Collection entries
'''
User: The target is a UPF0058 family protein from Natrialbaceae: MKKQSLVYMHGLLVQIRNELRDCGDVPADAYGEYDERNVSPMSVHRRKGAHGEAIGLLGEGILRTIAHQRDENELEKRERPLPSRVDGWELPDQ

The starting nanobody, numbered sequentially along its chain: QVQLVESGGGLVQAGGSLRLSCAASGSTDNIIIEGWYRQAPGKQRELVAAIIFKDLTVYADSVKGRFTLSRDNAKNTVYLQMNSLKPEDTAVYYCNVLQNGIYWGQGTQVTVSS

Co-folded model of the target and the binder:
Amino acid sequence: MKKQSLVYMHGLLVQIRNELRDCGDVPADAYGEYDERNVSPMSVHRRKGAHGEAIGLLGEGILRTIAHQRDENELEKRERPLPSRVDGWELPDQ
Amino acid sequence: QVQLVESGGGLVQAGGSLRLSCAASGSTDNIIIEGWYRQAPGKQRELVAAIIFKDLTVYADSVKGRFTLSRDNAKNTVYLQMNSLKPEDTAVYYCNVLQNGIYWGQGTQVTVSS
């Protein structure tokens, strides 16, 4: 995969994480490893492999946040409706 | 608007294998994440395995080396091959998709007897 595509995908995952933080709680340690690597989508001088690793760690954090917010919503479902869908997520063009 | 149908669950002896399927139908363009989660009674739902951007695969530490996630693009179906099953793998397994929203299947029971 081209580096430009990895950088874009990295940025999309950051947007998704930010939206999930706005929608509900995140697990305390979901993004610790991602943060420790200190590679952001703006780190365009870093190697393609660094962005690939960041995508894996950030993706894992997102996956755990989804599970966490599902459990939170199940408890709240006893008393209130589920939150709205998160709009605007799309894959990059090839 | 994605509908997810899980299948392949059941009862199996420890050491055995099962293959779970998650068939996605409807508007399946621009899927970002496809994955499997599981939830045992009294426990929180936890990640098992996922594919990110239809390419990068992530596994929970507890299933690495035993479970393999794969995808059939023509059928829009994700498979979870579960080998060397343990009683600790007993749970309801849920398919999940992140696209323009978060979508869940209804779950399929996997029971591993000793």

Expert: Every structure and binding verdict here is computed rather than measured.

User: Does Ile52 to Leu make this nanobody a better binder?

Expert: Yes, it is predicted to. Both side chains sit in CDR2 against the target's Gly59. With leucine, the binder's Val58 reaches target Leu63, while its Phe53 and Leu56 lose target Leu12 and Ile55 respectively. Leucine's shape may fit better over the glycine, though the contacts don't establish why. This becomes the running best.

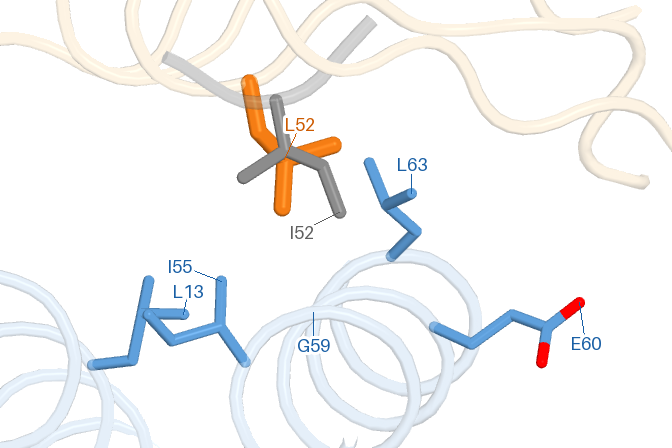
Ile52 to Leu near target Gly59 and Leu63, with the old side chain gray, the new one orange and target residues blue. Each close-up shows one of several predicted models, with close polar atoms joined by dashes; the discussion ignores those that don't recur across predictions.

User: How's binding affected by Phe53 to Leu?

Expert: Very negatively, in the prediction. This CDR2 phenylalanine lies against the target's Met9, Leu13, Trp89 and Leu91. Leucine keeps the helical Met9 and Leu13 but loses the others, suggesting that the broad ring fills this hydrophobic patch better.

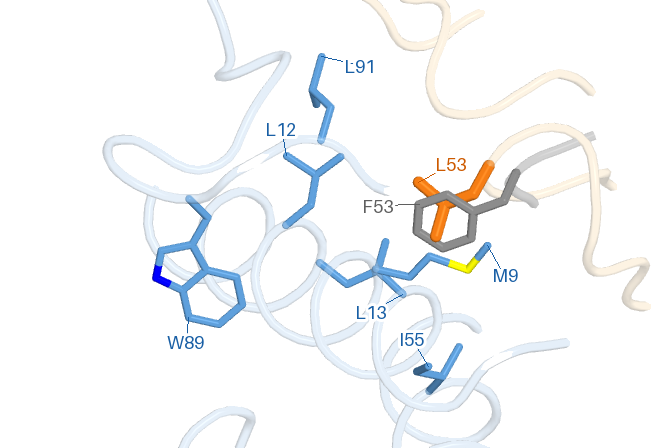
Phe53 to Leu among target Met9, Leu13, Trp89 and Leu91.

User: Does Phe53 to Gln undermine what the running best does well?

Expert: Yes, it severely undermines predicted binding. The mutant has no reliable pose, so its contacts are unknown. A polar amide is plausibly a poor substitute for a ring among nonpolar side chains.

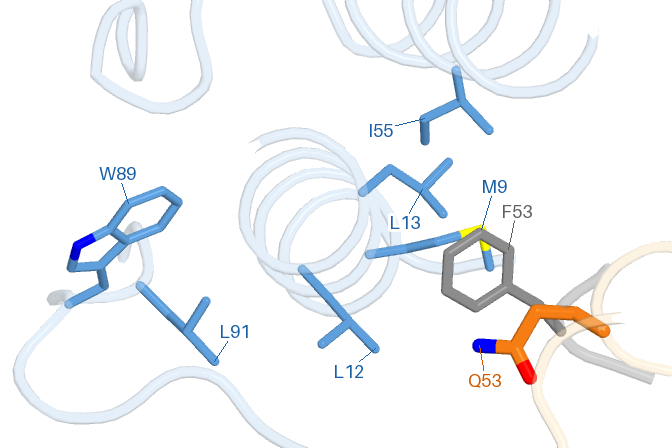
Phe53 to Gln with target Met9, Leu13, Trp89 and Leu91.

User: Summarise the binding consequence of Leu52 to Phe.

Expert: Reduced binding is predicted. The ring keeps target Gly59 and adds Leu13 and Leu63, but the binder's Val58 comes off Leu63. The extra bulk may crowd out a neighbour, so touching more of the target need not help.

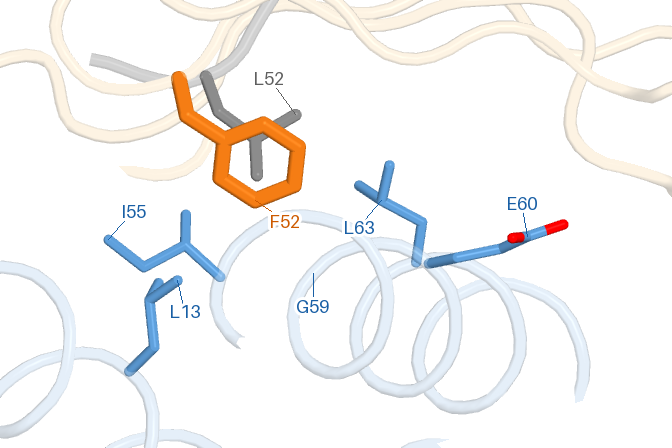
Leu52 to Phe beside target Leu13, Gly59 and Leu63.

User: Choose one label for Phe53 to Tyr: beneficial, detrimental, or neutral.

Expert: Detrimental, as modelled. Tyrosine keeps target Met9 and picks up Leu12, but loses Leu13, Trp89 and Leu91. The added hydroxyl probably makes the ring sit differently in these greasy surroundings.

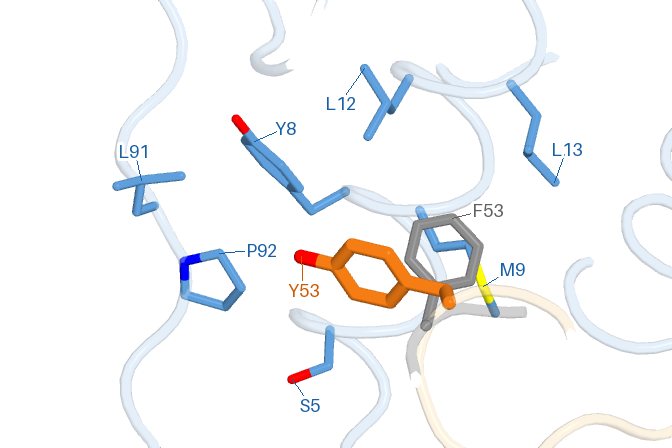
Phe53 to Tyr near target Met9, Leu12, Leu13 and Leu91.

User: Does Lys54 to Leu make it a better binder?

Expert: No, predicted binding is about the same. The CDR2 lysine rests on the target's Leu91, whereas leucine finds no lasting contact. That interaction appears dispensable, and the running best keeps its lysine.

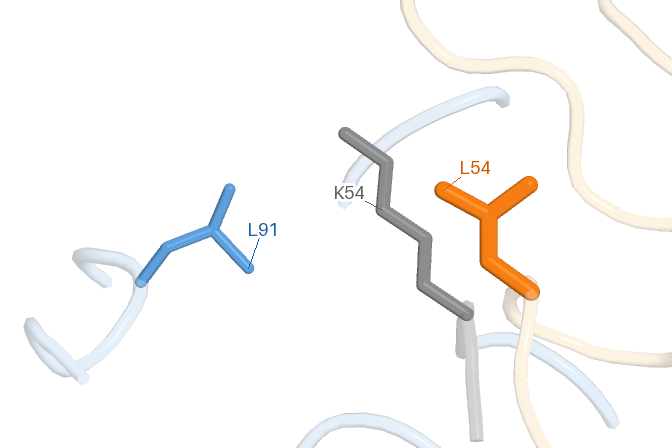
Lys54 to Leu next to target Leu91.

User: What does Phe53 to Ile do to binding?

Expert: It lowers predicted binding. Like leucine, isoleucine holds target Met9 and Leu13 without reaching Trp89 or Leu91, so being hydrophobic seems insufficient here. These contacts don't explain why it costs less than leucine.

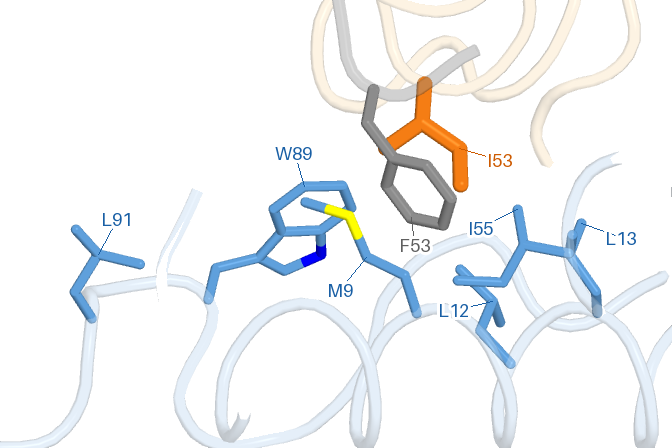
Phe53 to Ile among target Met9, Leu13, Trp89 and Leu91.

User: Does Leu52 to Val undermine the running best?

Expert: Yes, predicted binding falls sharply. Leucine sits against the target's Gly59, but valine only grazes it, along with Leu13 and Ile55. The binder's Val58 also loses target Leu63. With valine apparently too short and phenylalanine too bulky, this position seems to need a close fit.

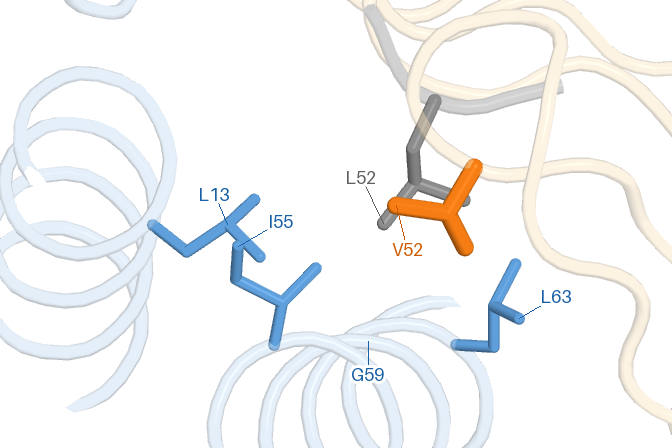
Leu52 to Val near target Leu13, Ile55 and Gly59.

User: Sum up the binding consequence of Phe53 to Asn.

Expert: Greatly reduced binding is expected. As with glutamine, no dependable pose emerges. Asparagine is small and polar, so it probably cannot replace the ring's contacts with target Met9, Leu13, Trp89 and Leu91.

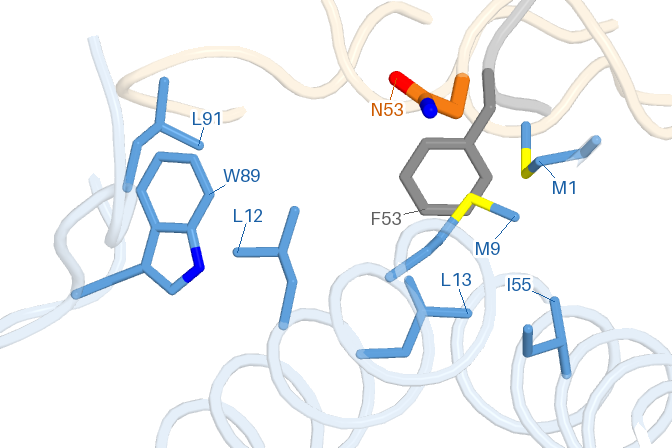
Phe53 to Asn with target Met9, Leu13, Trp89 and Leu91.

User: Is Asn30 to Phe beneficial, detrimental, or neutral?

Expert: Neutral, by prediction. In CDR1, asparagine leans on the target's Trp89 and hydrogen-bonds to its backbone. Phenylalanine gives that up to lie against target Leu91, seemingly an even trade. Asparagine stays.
'''
§ **Exercise prompt**: Give the number of lines in the data that contain the string "nanobody" and nothing more.

§ **Task output**: 2